Brady-Rogers added, “As a mental health professional, I’m curious about patients’ use of opioids after active cancer treatment. In light of the opioid epidemic and the potential for patient misuse and abuse of prescription medications, I want to know more about how patients are distinguishing between physical and emotional pain. I want to help them develop coping skills to address the psychological impact of breast cancer and wean themselves off of opioids as readily as possible.”
Dr. Haque suggested that these findings underscore the need for careful monitoring of opioid use in these survivors and the exploration of alternative pain management strategies.
“Within Kaiser Permanente’s system that integrates a patient’s medical and pharmacy records, physicians can track the amount of pain medication prescribed and picked up. Potential areas we should explore include using different strategies to manage pain, such as acetaminophen and nonsteroidal anti-inflammatory drugs (NSAIDs), connecting patients with psychosocial support to help them find behavioral methods to manage pain, and anti-depressants, which have recently been identified as a potential alternative.
The study received funding from the California Breast Cancer Research Program.

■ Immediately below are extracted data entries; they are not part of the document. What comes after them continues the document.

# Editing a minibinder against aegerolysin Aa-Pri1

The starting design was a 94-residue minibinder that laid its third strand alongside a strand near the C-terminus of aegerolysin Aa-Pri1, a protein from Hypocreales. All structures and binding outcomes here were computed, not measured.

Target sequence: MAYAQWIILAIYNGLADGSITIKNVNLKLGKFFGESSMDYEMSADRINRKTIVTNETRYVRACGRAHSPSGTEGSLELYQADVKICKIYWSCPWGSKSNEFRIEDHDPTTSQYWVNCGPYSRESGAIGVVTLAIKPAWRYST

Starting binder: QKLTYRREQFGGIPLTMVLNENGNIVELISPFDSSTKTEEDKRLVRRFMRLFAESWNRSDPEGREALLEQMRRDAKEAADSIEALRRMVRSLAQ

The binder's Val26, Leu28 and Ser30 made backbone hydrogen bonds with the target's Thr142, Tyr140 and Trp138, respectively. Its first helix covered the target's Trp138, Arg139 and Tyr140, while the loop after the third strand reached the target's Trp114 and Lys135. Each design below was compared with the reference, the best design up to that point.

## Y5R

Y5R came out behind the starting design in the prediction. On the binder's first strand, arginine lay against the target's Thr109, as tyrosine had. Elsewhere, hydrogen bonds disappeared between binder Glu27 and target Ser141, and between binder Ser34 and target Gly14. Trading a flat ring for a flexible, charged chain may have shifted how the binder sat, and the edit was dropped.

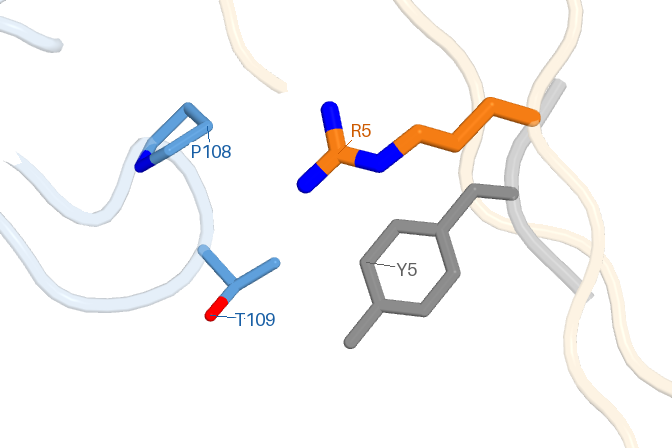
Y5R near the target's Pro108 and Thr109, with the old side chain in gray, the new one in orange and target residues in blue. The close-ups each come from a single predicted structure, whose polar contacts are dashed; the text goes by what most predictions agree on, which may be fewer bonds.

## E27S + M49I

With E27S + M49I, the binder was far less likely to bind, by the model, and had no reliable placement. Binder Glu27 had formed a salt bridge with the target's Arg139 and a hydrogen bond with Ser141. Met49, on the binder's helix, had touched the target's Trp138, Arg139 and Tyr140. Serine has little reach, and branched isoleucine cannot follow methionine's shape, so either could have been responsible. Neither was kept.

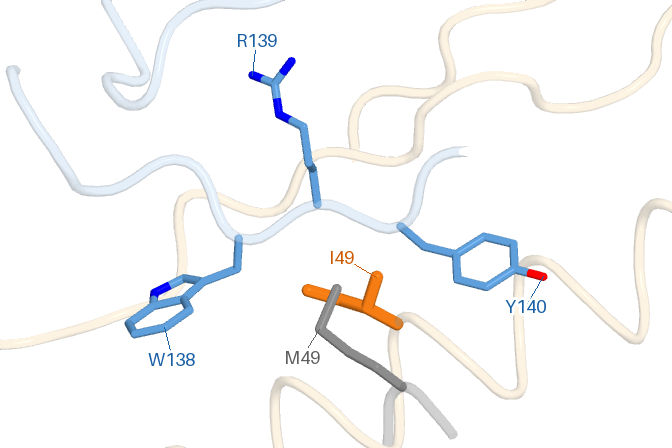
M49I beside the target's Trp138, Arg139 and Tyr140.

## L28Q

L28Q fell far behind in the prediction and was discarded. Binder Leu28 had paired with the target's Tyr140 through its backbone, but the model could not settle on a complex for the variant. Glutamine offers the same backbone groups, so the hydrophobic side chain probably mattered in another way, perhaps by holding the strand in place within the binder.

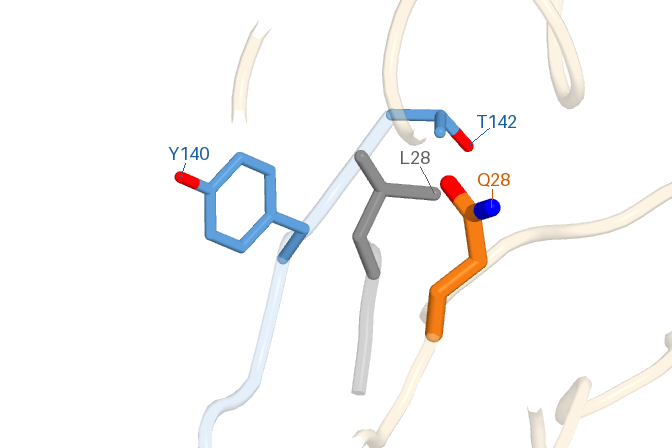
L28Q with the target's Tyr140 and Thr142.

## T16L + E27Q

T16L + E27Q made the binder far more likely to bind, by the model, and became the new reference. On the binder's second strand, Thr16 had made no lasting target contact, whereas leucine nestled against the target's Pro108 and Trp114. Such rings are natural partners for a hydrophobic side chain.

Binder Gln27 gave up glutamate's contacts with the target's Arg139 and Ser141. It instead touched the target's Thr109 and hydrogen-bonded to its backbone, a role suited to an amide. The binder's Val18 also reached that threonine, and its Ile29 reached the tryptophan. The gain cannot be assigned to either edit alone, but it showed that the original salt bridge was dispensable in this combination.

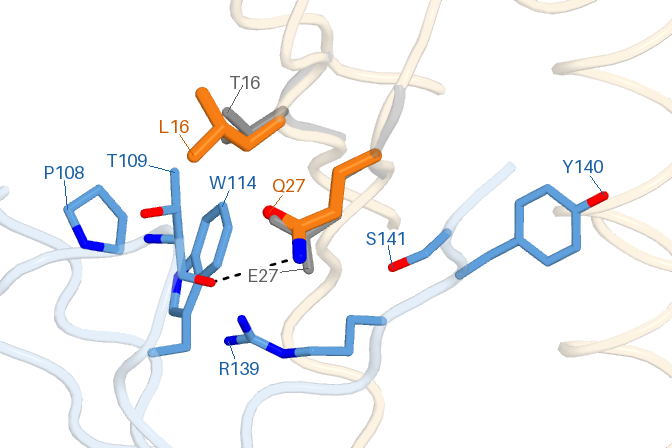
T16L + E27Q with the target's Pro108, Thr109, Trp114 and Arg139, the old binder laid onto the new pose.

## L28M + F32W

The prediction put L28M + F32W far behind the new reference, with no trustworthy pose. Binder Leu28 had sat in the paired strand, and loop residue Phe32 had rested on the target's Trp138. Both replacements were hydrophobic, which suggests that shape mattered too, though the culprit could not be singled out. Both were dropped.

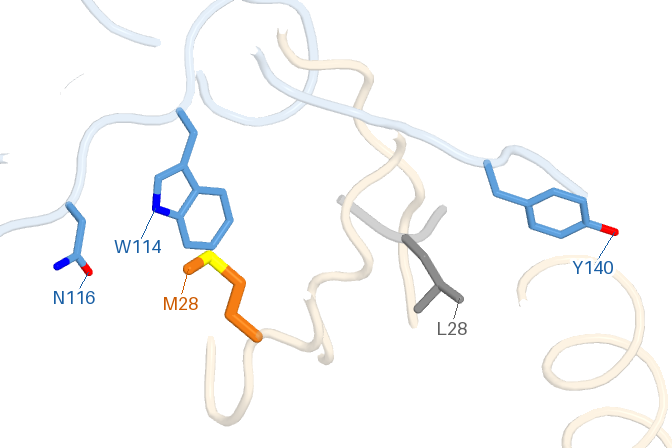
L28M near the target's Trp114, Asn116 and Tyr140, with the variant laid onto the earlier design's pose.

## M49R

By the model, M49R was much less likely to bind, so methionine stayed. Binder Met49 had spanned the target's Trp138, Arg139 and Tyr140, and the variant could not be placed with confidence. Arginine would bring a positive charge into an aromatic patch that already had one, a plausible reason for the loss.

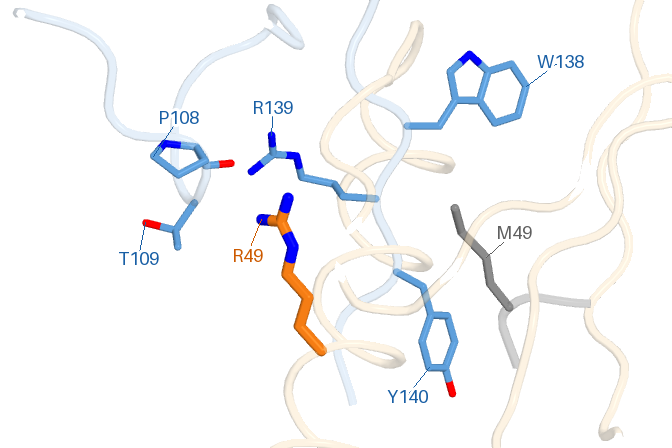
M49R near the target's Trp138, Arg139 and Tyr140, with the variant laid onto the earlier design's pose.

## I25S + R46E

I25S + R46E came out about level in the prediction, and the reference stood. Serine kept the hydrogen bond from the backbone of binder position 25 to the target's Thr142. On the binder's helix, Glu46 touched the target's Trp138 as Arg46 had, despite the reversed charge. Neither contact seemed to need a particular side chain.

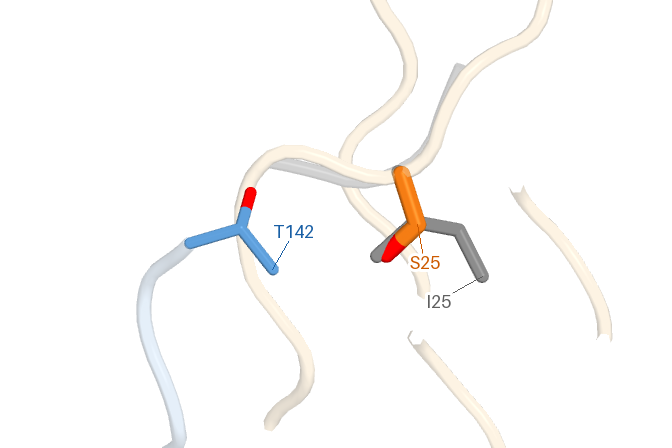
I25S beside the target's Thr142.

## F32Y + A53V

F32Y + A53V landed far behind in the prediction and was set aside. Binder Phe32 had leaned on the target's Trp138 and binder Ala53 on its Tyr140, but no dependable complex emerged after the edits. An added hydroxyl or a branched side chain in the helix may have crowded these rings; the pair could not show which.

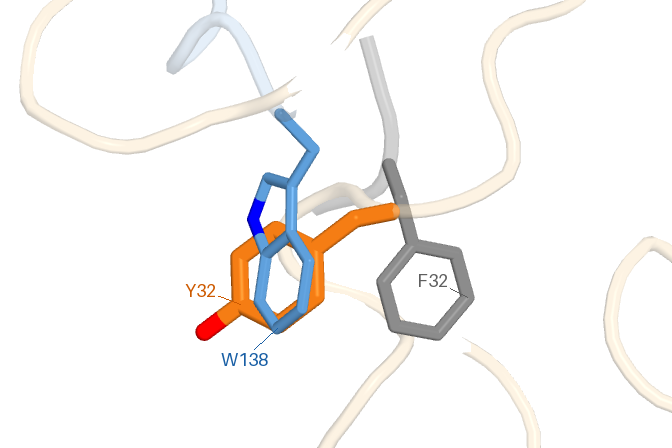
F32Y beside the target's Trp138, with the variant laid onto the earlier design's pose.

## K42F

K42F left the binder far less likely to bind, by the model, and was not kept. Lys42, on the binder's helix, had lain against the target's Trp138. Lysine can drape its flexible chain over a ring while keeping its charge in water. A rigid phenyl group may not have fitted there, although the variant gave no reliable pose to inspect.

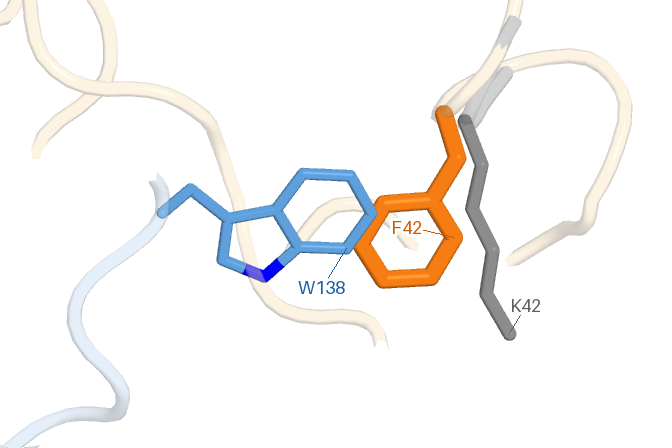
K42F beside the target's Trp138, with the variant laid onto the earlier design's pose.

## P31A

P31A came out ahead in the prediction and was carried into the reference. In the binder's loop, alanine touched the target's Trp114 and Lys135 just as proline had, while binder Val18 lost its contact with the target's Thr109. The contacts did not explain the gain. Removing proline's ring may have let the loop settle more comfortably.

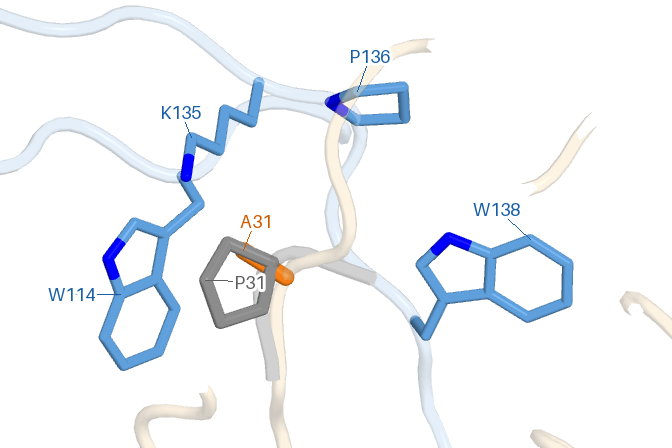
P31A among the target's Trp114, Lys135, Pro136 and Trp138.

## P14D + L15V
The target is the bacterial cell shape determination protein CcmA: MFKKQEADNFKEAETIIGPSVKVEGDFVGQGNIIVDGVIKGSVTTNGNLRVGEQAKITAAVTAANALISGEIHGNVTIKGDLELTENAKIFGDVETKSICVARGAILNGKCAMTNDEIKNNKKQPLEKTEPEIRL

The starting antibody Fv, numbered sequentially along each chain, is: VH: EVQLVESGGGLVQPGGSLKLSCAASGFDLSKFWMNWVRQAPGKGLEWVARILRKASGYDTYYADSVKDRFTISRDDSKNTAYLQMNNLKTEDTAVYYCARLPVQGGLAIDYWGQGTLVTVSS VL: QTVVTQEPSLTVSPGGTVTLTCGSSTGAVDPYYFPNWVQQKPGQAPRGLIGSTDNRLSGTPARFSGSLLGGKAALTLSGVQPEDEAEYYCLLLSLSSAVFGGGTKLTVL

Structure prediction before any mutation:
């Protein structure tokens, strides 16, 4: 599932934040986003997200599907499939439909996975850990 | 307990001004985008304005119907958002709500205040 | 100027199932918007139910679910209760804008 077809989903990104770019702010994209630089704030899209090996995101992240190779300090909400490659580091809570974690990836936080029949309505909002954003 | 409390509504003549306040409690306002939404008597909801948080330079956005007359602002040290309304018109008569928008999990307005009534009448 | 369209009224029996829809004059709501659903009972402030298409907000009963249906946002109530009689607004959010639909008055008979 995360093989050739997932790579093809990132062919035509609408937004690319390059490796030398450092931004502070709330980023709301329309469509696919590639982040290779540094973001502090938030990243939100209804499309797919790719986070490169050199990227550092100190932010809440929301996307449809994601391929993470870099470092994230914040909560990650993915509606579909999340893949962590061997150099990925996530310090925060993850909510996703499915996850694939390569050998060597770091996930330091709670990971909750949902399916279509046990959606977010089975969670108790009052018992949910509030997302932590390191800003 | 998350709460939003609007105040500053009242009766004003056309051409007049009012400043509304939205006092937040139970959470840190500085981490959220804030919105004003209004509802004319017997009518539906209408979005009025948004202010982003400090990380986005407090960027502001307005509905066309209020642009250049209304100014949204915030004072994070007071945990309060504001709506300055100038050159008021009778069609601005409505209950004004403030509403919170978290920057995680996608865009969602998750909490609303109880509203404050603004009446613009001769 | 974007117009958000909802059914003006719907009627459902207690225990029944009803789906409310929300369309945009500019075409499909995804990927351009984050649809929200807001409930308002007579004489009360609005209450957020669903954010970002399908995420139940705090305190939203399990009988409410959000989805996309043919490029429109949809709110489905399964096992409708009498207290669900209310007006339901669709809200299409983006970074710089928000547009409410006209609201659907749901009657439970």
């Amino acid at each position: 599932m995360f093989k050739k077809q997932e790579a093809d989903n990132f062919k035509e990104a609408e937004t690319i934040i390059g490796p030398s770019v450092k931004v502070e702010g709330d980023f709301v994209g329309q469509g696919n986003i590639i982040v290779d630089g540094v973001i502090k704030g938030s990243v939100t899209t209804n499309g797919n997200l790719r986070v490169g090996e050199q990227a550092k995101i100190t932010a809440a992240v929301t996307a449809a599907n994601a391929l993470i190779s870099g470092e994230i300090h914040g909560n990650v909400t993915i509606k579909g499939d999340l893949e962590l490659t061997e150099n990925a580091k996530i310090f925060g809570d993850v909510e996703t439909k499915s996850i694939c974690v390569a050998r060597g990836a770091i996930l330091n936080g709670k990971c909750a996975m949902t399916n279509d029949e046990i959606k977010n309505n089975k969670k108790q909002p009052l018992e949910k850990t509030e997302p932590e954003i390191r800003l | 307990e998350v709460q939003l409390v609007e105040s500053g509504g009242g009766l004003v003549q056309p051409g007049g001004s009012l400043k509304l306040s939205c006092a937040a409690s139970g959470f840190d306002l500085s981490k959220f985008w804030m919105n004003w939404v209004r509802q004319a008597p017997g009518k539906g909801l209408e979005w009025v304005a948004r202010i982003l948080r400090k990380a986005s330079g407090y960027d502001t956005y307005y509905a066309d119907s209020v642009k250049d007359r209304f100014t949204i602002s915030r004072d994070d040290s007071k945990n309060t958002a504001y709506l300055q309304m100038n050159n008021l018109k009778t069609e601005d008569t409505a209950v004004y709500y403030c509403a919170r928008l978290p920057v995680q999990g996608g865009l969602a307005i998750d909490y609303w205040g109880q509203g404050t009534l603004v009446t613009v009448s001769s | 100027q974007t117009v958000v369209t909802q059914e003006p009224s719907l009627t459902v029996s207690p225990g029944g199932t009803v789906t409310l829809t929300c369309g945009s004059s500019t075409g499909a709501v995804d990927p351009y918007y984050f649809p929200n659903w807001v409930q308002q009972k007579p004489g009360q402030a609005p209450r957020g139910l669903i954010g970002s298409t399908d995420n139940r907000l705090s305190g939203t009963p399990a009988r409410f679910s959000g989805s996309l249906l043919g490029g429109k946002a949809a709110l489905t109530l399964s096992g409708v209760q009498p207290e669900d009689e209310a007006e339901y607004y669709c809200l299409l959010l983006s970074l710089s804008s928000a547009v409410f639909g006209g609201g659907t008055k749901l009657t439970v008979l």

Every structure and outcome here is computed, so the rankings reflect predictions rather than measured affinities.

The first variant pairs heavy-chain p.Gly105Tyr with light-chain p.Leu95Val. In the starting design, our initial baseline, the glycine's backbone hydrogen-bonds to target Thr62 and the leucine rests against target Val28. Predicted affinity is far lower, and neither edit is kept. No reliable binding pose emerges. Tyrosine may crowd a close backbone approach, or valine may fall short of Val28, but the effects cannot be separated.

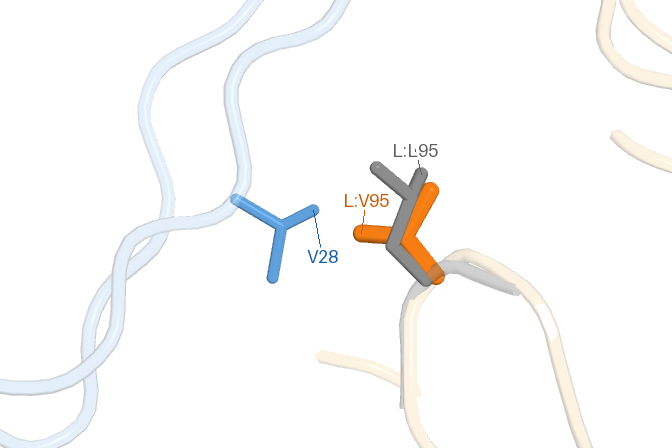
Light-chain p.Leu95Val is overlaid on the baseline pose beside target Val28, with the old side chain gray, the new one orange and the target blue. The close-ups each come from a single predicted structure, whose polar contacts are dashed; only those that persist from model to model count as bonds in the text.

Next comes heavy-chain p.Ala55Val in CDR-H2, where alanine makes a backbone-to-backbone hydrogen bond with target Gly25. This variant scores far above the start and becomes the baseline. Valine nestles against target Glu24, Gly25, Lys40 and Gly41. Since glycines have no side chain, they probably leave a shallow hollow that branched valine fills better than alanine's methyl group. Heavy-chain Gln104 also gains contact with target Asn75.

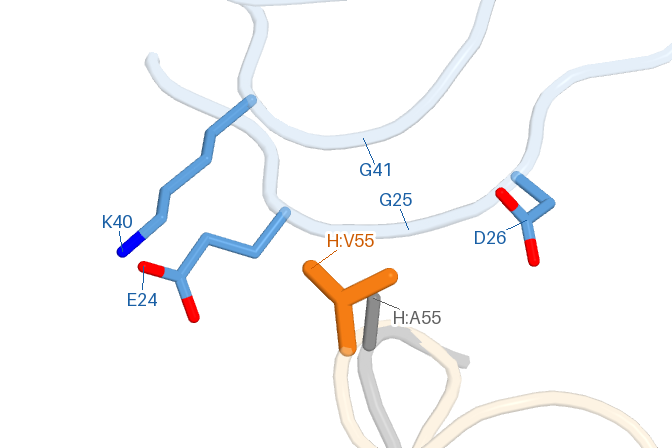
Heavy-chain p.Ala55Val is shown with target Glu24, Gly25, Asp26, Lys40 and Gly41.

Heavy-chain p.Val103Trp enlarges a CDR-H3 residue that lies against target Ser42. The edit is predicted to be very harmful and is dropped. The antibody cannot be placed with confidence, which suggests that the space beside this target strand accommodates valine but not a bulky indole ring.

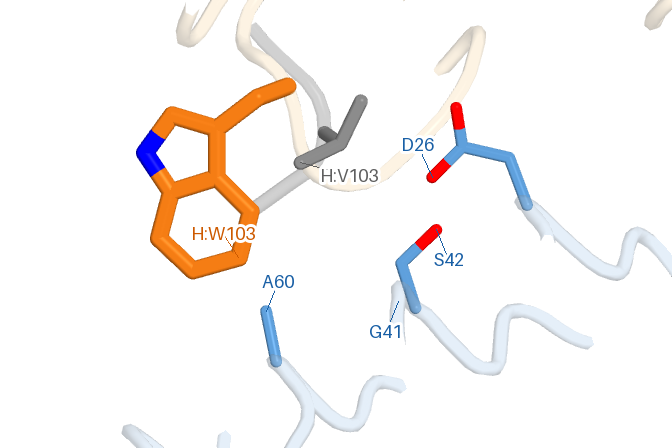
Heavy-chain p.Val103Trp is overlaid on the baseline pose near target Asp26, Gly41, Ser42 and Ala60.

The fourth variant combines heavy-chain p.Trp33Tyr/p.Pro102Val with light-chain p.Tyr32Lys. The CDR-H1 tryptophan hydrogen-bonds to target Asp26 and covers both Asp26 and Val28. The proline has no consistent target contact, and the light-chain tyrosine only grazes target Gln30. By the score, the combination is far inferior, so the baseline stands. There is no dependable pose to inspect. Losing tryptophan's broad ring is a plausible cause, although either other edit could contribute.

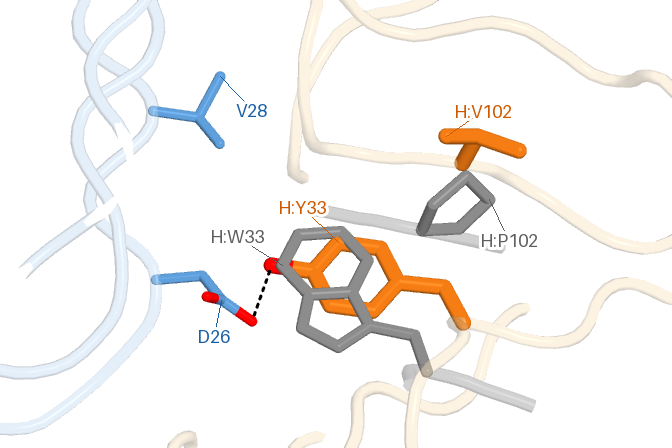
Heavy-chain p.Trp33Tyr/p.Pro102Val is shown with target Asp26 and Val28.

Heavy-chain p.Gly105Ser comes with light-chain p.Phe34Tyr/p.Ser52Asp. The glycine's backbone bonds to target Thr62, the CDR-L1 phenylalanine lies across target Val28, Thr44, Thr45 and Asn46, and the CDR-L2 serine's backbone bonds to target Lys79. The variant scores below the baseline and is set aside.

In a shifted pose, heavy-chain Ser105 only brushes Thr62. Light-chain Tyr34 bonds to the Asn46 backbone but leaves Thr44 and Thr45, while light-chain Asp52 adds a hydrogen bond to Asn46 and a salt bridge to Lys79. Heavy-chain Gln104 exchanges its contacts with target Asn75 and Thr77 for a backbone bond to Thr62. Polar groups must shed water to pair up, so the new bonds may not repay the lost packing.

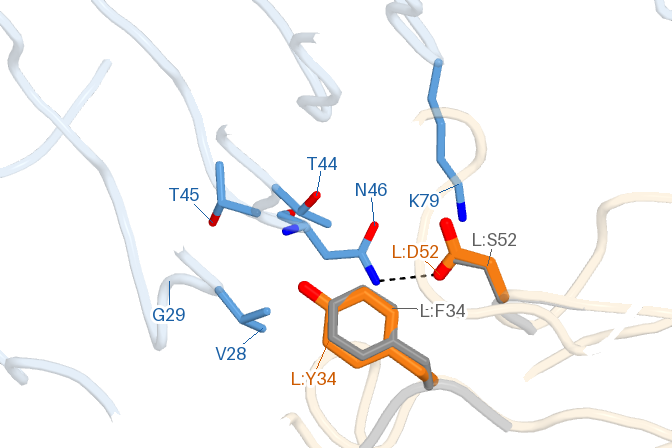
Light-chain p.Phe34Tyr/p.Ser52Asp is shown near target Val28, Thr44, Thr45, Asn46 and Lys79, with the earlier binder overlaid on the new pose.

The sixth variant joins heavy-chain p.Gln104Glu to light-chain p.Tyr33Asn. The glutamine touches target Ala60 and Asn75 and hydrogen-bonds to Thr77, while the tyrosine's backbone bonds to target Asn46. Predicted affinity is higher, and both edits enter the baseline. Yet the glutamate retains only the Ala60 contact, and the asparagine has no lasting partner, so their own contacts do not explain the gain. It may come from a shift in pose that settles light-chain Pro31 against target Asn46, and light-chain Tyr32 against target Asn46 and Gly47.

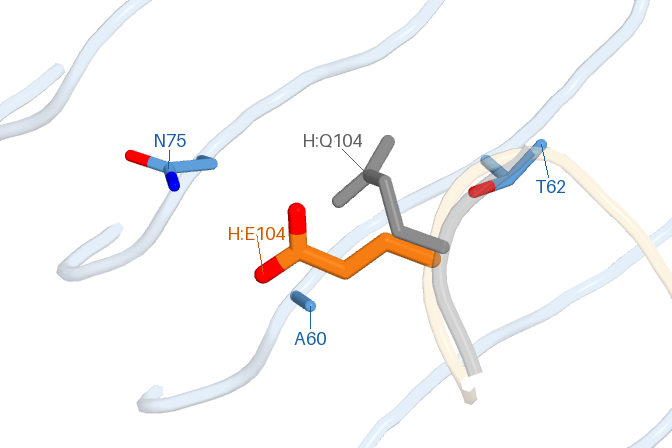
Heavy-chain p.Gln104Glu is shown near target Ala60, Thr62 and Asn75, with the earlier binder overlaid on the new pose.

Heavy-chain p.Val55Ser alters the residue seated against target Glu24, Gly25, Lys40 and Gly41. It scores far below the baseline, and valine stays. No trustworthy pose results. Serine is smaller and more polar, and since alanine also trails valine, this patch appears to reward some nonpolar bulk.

In addition to Dr. Haque and Moira Brady-Roberts, other authors on the research included: Lie Hong Chen, DrPH; Jiaxiao Shi, PhD; Zheng Gu, MPH; and senior author, Rulin C. Hechter MD, PhD, of the Department of Research & Evaluation in Pasadena, Calif; and Rowan T. Chlebowski, MD, PhD, of The Lundquist Research Institute for Biomedical Innovation at Harbor-UCLA and the Division of Medical Oncology and Hematology, in Torrance, Calif. Dr. Haque is also on the faculty of the Kaiser Permanente Bernard J. Tyson School of Medicine.